Moving on... the mailer class needs to inherit from ActionMailer's now-available ARMailer subclass instead of Base.
class PostOffice < ActionMailer::ARMailer ... end
Let's test sending some messages. Use your application to trigger the email delivery, then go into your console and look in the Emails table for your queued emails.
$ script/console Loading development environment (Rails 2.1.0) >> Email.all
If you see your email records, it worked properly!
The magic in the background
We've got our emails queued and ready to be sent, but they will not actually be delivered until we start using the ar_mailer executable ar_sendmail. We have two options for making this work: We can use the process in daemon mode so it runs constantly in the background, or we can call it on a recurring schedule by setting up a cron job.
The problem I have with running the process as a daemon is that it can unexpectedly and randomly halt. This is not such a problem locally, as we'll likely be developing and testing our application and will know the process has stopped. We can then simply restart it. However, on a production server, we will likely not be monitoring the processes and therefore will usually only know it has stopped running when a client calls us, frustrated that their newsletter is not being sent.
I suggest running it as a daemon locally, but using a cron job on your production server.
Running ar_sendmail in daemon mode
This command is pretty simple. All we do is run the ar_sendmail command from our terminal. To get a list of all the arguments you can pass to it, simply run ar_sendmail -h. For development purposes right now, I'm going to just have ar_sendmail one a single time, so we can test that everything is configured properly.
First, we can check out our email queue with this:
We will be shown a list of emails in our database that are ready to be sent. If you see emails in there, great! That means that ar_sendmail is properly querying our database. Now let's run it:
The arguments instruct it to run one time only (-o), and to be verbose about what it is doing (-v). If all goes well, you should see some emails appearing in your inbox! If you want it to run on a recurring basis on your development machine, set it to run in daemon mode and give it parameters to tell it how many to send in each burst, and how often. This, for example, will send 20 emails every 5 minutes:
ar_sendmail -d --batch-size 20 --delay 300
Running as a cron job on your production server
When we run ar_sendmail on our production server, we need to be a bit more specific in our command, to ensure that the proper application path and environment is used. As explained before, I prefer to run a cron job that commands ar_sendmail to run a single time, on a recurring basis. For our host, we are limited to 250 emails an hour. So, I will setup the cron job to run at 5 minute intervals. This means we can send 20 emails every 5 minutes, giving us the safe number of sending 240 per hour.

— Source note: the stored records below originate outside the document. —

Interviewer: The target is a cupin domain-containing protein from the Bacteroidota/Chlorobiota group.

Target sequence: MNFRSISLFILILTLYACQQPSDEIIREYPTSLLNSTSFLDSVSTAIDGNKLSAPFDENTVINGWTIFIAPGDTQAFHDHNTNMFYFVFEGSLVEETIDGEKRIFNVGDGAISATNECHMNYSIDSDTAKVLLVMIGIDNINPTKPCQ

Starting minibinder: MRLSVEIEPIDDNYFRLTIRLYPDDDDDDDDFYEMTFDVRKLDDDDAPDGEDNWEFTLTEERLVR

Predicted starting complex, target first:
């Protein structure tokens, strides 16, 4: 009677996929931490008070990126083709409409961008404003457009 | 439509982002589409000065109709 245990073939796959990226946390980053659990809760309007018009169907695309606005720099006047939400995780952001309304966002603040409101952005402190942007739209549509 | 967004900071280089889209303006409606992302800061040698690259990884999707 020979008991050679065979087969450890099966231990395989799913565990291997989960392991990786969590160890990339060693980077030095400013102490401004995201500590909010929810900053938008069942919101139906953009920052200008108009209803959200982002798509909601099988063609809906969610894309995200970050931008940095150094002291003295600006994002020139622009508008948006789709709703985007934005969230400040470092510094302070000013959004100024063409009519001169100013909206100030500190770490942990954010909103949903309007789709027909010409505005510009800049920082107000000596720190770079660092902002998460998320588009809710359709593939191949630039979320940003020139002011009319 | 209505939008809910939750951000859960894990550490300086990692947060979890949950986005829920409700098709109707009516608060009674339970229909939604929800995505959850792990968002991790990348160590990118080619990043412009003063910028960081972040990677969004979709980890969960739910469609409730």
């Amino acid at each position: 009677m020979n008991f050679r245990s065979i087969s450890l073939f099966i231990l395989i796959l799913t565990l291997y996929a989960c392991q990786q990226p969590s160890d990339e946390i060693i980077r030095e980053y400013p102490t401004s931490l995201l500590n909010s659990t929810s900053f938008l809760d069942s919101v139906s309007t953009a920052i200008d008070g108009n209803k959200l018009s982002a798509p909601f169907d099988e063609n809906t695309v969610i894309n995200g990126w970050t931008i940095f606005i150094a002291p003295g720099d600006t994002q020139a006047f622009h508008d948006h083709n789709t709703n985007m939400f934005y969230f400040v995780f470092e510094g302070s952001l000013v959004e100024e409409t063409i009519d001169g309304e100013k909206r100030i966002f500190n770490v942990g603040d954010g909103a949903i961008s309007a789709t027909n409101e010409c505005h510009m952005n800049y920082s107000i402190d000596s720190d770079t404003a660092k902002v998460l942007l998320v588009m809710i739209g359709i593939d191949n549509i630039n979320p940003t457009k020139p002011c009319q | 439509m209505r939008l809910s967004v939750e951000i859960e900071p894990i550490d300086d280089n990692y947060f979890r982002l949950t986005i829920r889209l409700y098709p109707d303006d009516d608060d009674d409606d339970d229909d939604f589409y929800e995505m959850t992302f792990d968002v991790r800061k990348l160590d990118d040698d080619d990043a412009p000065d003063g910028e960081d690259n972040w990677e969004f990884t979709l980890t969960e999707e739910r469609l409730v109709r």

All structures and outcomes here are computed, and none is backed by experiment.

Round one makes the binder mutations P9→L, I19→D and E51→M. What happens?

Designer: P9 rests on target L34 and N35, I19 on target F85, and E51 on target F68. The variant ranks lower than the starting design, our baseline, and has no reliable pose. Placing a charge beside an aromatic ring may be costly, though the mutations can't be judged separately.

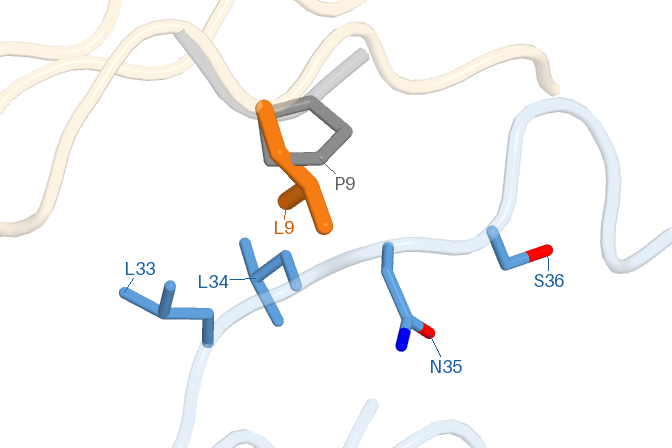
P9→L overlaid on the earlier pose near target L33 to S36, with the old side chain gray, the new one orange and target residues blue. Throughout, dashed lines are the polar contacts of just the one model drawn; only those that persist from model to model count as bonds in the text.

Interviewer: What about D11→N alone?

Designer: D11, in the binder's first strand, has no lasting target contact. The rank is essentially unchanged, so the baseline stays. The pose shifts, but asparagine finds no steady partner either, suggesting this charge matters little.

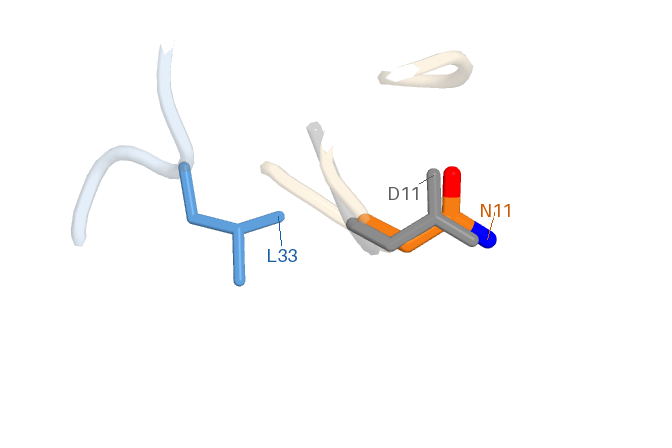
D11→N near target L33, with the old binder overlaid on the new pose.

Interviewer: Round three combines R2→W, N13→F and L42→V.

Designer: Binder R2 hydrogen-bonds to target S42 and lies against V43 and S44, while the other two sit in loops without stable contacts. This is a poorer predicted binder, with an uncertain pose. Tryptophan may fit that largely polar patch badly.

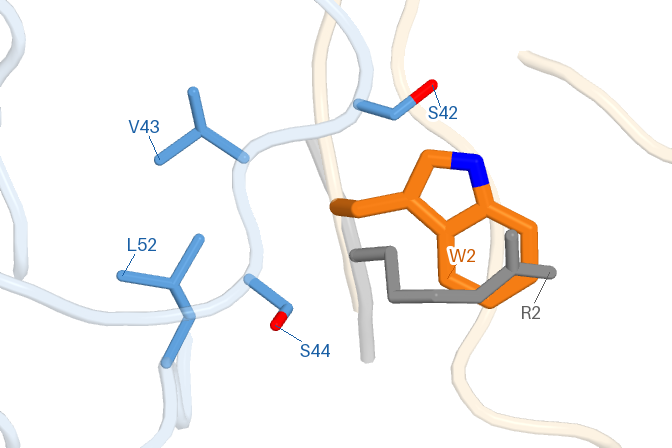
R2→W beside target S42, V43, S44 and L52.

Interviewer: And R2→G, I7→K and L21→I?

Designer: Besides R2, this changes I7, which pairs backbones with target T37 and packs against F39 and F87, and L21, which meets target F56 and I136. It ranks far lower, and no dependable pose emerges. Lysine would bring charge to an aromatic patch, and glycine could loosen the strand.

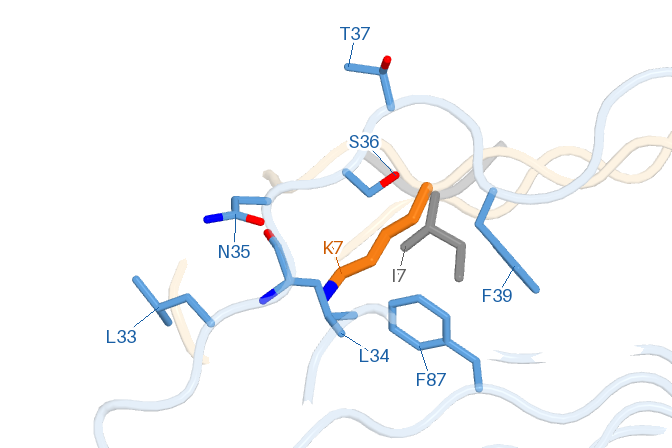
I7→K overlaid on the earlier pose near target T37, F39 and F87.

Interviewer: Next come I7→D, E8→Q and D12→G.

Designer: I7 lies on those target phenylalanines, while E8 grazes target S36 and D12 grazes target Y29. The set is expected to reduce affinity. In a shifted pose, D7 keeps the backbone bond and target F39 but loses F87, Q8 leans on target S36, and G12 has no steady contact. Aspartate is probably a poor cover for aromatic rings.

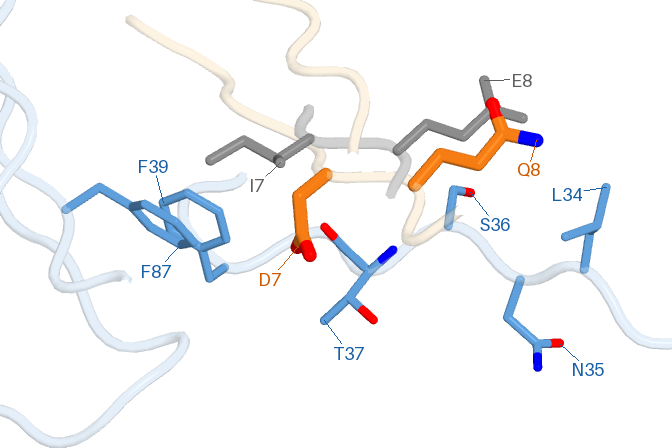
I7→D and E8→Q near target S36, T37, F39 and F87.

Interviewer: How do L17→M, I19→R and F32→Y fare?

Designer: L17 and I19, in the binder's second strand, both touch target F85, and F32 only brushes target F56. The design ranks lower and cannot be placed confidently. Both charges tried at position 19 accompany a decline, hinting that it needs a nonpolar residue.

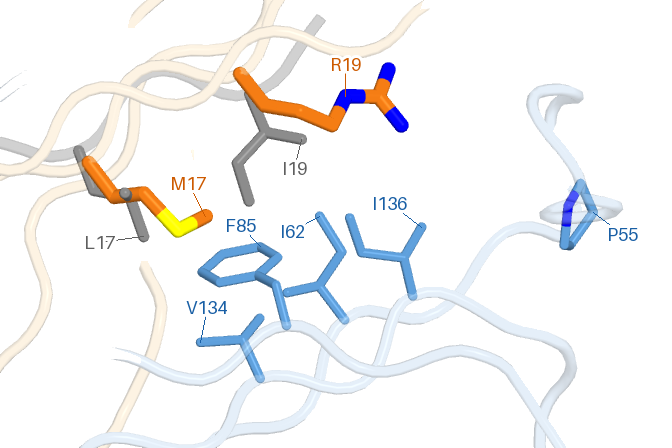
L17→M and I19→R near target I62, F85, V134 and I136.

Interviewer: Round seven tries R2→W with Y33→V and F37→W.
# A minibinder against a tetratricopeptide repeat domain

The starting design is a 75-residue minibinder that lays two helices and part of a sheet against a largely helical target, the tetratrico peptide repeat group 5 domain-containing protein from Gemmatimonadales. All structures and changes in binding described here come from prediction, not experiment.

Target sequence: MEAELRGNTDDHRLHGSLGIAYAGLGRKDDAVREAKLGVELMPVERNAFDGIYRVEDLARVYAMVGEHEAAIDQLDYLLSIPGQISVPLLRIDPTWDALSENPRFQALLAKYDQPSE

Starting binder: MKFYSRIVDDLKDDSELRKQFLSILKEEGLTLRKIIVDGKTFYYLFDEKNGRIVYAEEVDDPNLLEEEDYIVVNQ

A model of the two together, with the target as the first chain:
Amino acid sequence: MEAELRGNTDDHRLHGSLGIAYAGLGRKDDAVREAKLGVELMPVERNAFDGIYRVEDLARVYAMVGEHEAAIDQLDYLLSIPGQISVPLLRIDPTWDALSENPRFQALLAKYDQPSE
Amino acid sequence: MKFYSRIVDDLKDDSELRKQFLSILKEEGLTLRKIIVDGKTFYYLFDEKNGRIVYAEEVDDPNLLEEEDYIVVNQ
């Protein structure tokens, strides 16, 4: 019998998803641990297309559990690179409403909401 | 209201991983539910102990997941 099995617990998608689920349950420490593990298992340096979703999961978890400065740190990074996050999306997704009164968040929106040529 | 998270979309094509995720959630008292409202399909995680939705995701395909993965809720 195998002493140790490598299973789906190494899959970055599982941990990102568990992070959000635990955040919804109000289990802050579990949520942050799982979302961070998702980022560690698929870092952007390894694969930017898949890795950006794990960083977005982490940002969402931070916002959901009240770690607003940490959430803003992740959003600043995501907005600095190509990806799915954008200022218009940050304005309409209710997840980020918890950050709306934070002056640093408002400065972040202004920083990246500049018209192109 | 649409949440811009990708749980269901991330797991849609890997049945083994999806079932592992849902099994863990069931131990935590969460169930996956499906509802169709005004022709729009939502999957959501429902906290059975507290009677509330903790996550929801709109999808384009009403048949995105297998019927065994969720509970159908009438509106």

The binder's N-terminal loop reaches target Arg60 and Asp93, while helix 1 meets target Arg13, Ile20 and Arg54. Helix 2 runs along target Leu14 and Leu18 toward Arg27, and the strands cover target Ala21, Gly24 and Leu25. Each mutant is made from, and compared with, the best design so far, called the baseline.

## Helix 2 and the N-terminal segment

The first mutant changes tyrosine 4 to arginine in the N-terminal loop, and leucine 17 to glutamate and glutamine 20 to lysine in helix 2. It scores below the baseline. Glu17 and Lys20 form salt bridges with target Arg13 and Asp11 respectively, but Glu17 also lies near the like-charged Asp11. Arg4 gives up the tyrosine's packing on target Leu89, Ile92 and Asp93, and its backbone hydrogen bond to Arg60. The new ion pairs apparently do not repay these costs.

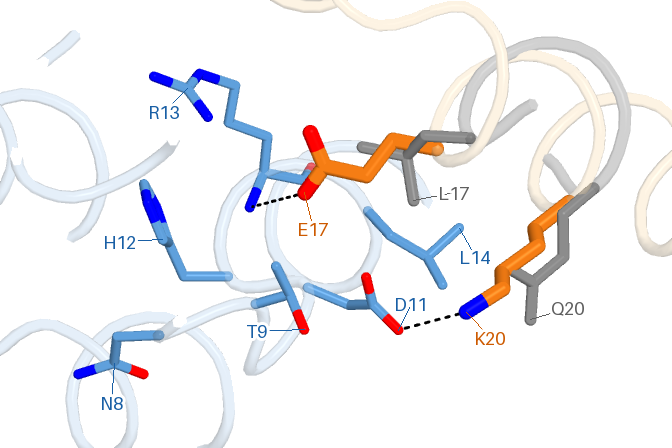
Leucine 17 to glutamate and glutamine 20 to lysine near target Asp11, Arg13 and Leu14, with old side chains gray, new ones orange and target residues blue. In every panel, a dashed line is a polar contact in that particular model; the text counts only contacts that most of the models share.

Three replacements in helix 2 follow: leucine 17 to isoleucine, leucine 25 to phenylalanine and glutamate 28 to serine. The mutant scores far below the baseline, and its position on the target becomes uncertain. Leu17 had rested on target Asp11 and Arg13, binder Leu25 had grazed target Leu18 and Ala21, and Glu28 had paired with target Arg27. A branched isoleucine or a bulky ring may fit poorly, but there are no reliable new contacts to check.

Here's my entry in my production server's crontab:
*/5 * * * * /usr/local/bin/ruby /usr/local/bin/ar_sendmail -o --batch-size 20 --chdir /home/myusername/myapplication --environment production
If you've read my cron job post, you'll understand this command pretty easily.
That's it, we're up and rolling with queued emails. But for some extra credit, a few neat things that I like to do is provide a section for the website administrator to manage their email queue. I let them see:
- A list of all emails that are in the queue
- A time estimate of how long it will take the remaining emails to be sent (we know how many we send an hour, so this is cake!)
- The ability to delete a single email from the queue
- The ability to clear the entire queue in case they mistakenly sent something and then realized there was a huge typo in the subject line
This kind of flexibility is easy to add and your customers will appreciate it!